Primary liver cancer (PLC) rates have risen dramatically during the past few decades in some regions, particularly in Japan, where PLC is now the third major cause of cancer death. PLC is one of the most difficult tumors to diagnose correctly, because (i) the liver is a frequent site of cancer metastasis and (ii) death from PLC is often attributed to cirrhosis or chronic hepatitis. Also, because the disease is often rapidly fatal, a large proportion of liver cancer cases are identified based on death certificates alone without confirmation by clinical records.
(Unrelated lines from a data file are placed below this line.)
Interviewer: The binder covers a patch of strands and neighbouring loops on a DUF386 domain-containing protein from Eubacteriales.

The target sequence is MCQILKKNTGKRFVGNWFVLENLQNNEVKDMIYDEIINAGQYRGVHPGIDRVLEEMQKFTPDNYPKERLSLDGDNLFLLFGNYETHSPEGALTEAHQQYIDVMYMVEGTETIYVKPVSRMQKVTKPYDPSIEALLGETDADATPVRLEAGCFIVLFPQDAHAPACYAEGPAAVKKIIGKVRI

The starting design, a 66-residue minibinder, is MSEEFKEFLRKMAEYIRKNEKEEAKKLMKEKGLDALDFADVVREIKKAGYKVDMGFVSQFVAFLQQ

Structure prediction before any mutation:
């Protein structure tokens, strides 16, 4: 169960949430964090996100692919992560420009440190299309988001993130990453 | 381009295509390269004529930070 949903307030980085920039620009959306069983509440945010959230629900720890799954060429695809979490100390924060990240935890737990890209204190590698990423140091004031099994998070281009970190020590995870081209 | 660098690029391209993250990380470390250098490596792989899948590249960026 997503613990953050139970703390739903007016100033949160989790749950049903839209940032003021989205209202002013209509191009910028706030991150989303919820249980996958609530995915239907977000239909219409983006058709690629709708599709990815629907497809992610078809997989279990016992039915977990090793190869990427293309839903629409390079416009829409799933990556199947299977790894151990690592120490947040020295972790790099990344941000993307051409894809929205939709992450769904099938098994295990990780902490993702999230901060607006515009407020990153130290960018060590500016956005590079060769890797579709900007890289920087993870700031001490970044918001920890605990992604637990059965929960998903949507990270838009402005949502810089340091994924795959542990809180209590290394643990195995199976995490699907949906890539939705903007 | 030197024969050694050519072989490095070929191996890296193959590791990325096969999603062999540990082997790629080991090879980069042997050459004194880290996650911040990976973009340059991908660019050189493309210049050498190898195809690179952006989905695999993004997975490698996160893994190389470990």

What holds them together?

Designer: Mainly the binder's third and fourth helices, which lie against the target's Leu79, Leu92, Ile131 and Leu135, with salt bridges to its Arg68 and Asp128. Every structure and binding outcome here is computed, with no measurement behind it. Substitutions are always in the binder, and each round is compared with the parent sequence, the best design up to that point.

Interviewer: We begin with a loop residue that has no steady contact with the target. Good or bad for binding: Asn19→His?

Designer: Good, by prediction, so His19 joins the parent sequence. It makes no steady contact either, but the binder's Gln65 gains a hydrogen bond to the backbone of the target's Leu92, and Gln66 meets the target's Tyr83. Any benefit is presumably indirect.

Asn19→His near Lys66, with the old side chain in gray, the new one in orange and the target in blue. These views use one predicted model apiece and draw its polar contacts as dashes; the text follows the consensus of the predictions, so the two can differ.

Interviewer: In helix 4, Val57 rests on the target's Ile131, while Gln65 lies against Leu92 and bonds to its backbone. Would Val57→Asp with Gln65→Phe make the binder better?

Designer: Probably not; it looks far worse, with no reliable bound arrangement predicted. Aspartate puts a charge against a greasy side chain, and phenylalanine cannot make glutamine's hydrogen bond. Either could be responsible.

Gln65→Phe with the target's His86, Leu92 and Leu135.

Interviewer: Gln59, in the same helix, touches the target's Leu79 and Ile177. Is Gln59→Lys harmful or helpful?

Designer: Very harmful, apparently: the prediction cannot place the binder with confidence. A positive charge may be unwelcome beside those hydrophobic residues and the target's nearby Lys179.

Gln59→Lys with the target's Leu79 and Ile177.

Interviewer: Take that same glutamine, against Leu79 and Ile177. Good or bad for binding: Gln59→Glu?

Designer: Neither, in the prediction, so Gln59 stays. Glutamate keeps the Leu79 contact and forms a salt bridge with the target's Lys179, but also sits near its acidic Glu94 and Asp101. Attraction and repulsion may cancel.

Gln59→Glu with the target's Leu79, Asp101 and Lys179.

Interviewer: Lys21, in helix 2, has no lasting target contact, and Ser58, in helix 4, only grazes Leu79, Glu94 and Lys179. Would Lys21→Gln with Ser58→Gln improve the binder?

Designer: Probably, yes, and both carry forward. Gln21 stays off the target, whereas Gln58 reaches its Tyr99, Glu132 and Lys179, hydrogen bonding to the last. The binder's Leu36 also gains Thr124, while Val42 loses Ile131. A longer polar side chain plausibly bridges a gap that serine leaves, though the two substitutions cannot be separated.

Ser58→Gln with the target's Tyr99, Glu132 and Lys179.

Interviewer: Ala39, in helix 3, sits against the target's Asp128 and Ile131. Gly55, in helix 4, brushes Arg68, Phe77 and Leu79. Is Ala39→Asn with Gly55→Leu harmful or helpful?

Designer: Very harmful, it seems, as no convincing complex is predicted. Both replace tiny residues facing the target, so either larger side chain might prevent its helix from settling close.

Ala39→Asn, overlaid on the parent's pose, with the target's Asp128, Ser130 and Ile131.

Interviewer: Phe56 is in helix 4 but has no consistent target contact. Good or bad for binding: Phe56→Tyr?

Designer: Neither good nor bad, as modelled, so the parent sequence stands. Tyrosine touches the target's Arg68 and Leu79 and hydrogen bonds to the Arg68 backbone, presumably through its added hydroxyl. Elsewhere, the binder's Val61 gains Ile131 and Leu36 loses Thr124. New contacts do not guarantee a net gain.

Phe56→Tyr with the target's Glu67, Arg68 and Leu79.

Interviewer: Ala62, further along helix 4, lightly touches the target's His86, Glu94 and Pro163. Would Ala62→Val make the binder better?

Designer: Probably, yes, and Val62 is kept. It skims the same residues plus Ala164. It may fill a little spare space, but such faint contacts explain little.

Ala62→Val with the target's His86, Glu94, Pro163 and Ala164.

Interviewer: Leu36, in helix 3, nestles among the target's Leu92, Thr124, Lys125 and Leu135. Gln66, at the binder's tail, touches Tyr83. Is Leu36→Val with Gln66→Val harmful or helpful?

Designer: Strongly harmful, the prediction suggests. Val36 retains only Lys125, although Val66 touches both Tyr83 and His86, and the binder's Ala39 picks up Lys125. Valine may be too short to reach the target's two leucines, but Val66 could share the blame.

Thus, worldwide differences in published incidence rates for this disease reflect regional or national differences in both the accuracy of death certificates and the sensitivity of diagnostic methods. By comparing death certificate causes of death with those based on pathology review, we were able to adjust 1958--1994 incidence rates for a large Japanese cohort for these errors. Although the death certificate false-positive error rate declined, the false-negative error rate remained high throughout the study. The introduction of improved liver cancer diagnostic methods in Japan in the early 1980s was associated with a sharp increase in PLC incidence. We conclude that errors in death certificate causes of death and changes in liver cancer diagnostic techniques have had an important impact on the reported incidence of this disease. Taking these factors into account, rates of hepatocellular carcinoma rose between 2.4- and 4.3-fold in our Japanese cohort from 1960 to 1985, peaked about 1993 and declined thereafter. Incidence rates of cholangiocarcinoma remained stable through 1987.
在过去几十年中,某些地区的原发性肝癌(PLC)发病率急剧上升,尤其是在日本,如今PLC已成为癌症死亡的第三大主要原因。PLC是最难正确诊断的肿瘤之一,原因如下:(i)肝脏是癌症转移的常见部位;(ii)PLC导致的死亡常归因于肝硬化或慢性肝炎。此外,由于该疾病往往迅速致命,很大一部分肝癌病例仅根据死亡证明确诊,未经临床记录证实。因此,全球该疾病公布的发病率差异反映了死亡证明准确性和诊断方法敏感性在地区或国家层面的差异。通过比较死亡证明上的死因与病理检查确定的死因,我们能够对日本一个大型队列1958 - 1994年的发病率进行这些误差调整。尽管死亡证明的假阳性错误率有所下降,但在整个研究过程中,假阴性错误率仍然很高。20世纪80年代初日本引入改进的肝癌诊断方法后,PLC发病率急剧上升。我们得出结论,死亡证明死因的误差以及肝癌诊断技术的变化对该疾病报告的发病率产生了重要影响。考虑到这些因素,我们日本队列中肝细胞癌的发病率在1960年至1985年间上升了2.4至4.3倍,在1 about 1993年左右达到峰值,此后下降。胆管癌的发病率在1987年之前保持稳定。